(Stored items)
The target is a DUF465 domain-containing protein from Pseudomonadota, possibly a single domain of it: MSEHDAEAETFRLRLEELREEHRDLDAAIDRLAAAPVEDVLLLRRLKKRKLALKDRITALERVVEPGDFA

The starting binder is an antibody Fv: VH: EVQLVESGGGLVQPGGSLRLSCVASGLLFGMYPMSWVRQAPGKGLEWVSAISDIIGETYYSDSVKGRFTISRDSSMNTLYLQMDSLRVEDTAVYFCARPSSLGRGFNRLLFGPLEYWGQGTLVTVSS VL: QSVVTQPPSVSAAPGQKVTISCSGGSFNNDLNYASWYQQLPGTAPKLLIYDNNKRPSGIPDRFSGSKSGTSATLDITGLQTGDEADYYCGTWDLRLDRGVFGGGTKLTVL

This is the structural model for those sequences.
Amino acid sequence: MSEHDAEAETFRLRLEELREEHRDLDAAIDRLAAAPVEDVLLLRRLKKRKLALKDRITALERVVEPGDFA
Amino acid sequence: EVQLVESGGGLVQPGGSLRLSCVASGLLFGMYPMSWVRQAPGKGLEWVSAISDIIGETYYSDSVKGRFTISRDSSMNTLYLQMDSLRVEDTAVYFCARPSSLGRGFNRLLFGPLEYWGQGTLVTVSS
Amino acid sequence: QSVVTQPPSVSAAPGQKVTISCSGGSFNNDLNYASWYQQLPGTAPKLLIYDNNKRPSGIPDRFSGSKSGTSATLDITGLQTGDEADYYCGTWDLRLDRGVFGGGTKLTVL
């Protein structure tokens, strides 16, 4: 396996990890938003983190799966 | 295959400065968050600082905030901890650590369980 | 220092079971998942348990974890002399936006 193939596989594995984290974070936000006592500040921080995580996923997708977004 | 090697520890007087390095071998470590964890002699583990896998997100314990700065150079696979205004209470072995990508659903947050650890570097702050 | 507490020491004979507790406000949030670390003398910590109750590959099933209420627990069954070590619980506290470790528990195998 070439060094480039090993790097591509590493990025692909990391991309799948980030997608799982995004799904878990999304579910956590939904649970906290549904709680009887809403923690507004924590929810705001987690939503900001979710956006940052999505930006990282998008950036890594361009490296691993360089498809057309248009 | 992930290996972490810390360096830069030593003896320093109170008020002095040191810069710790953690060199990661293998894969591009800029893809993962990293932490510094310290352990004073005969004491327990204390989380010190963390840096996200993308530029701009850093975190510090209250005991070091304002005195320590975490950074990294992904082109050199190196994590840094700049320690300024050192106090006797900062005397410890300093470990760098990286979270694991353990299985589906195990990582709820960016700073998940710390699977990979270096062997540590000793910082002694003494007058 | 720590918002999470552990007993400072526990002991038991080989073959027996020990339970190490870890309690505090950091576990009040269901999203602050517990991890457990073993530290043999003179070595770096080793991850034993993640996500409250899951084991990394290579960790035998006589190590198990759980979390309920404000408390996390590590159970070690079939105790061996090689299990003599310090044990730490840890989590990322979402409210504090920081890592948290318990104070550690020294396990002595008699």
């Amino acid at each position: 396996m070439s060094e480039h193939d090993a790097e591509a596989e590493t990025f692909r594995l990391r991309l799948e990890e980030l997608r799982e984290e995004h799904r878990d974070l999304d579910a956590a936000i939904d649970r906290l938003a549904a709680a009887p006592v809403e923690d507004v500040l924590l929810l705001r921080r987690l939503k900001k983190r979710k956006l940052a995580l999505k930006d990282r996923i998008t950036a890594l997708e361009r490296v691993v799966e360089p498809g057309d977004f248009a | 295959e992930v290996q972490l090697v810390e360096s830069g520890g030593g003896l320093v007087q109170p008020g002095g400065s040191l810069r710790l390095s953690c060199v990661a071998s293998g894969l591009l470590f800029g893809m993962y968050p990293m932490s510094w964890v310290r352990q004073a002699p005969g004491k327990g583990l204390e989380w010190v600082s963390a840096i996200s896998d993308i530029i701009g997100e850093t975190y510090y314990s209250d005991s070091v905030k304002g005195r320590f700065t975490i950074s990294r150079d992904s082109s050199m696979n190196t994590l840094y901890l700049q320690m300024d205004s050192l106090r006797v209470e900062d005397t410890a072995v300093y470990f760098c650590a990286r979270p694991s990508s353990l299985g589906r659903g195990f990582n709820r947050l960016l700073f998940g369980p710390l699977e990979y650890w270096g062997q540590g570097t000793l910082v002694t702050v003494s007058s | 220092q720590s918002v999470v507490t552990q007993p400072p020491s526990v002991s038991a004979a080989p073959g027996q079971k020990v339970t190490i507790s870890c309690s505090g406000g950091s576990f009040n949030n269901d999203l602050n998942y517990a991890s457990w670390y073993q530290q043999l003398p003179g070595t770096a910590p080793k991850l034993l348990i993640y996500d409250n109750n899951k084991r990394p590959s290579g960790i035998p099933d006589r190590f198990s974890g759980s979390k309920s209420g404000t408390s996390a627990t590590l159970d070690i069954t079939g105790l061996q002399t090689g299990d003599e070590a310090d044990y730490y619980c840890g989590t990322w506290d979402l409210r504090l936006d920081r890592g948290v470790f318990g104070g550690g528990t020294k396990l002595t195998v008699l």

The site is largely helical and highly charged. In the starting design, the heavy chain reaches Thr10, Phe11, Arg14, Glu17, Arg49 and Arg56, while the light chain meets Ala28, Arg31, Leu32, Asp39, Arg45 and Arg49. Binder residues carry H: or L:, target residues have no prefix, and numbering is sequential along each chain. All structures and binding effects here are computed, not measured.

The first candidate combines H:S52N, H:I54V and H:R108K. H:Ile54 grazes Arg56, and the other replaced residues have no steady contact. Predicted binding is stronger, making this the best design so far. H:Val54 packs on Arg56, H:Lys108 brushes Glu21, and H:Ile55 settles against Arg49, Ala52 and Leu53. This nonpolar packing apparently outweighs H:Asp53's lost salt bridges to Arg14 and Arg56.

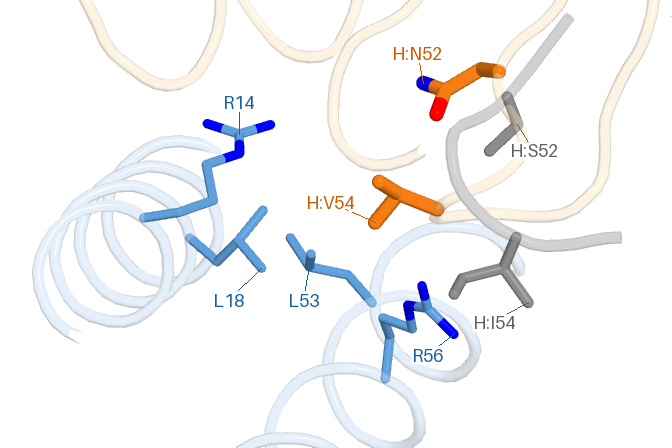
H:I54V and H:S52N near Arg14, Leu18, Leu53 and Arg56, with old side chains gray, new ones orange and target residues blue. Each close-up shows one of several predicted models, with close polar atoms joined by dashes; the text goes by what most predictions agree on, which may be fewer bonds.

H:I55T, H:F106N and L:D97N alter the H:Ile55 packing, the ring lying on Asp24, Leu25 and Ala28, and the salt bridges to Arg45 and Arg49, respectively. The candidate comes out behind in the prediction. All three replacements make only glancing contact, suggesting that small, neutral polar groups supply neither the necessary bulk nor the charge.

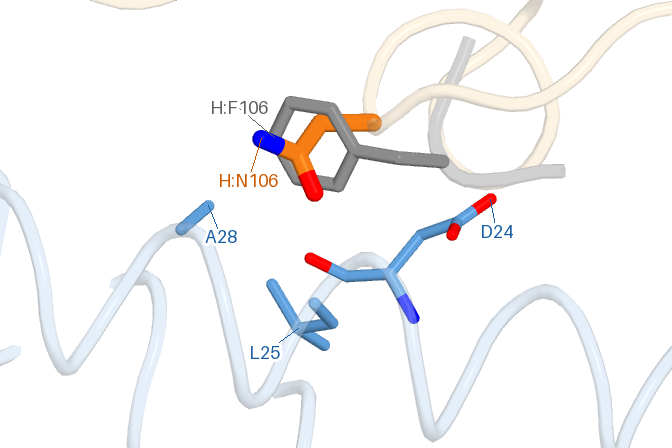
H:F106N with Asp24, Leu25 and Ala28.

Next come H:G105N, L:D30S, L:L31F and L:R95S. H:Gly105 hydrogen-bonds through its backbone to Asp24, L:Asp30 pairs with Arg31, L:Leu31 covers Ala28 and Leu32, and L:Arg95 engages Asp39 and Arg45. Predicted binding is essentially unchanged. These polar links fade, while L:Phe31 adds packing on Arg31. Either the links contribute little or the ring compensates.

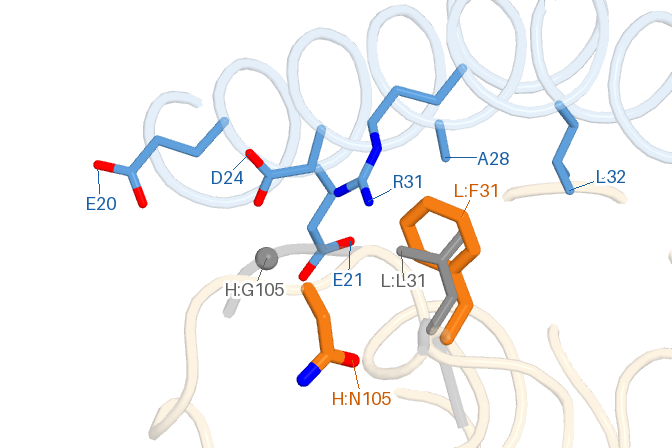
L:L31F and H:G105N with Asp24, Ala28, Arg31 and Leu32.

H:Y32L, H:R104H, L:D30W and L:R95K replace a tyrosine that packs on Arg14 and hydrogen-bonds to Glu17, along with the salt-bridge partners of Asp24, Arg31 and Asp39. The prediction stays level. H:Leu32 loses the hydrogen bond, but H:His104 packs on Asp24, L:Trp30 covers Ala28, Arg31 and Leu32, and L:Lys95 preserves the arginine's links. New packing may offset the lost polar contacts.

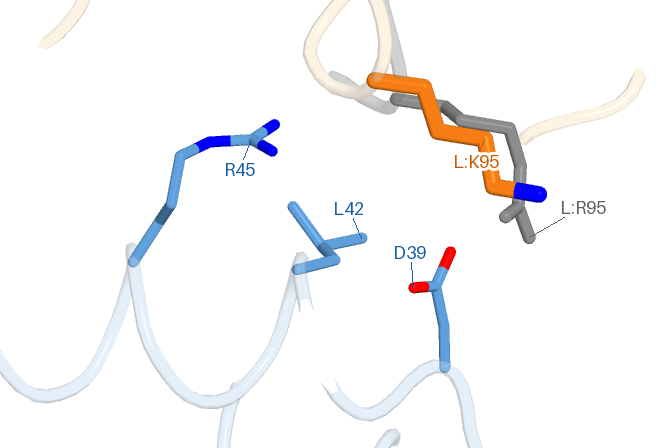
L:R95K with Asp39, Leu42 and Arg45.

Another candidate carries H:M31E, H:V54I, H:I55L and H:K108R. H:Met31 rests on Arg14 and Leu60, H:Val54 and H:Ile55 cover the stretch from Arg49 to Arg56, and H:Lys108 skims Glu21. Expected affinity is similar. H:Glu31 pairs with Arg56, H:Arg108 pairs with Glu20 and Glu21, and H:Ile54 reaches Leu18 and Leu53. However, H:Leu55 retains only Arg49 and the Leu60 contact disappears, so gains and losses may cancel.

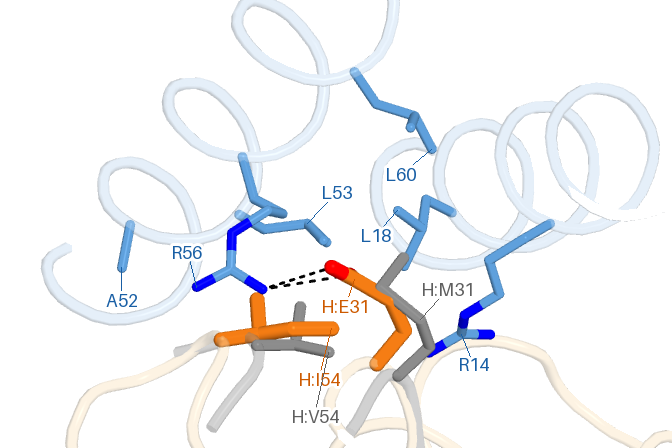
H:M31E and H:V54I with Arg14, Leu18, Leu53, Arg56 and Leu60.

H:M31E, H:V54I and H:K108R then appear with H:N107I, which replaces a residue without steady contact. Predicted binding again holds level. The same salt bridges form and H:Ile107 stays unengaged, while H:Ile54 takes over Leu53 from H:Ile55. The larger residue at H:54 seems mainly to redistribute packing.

[Problem details] All lines in the records above that contain "This" are to be reported.

[Answer box]
This is the structural model for those sequences.
The first candidate combines H:S52N, H:I54V and H:R108K. H:Ile54 grazes Arg56, and the other replaced residues have no steady contact. Predicted binding is stronger, making this the best design so far. H:Val54 packs on Arg56, H:Lys108 brushes Glu21, and H:Ile55 settles against Arg49, Ala52 and Leu53. This nonpolar packing apparently outweighs H:Asp53's lost salt bridges to Arg14 and Arg56.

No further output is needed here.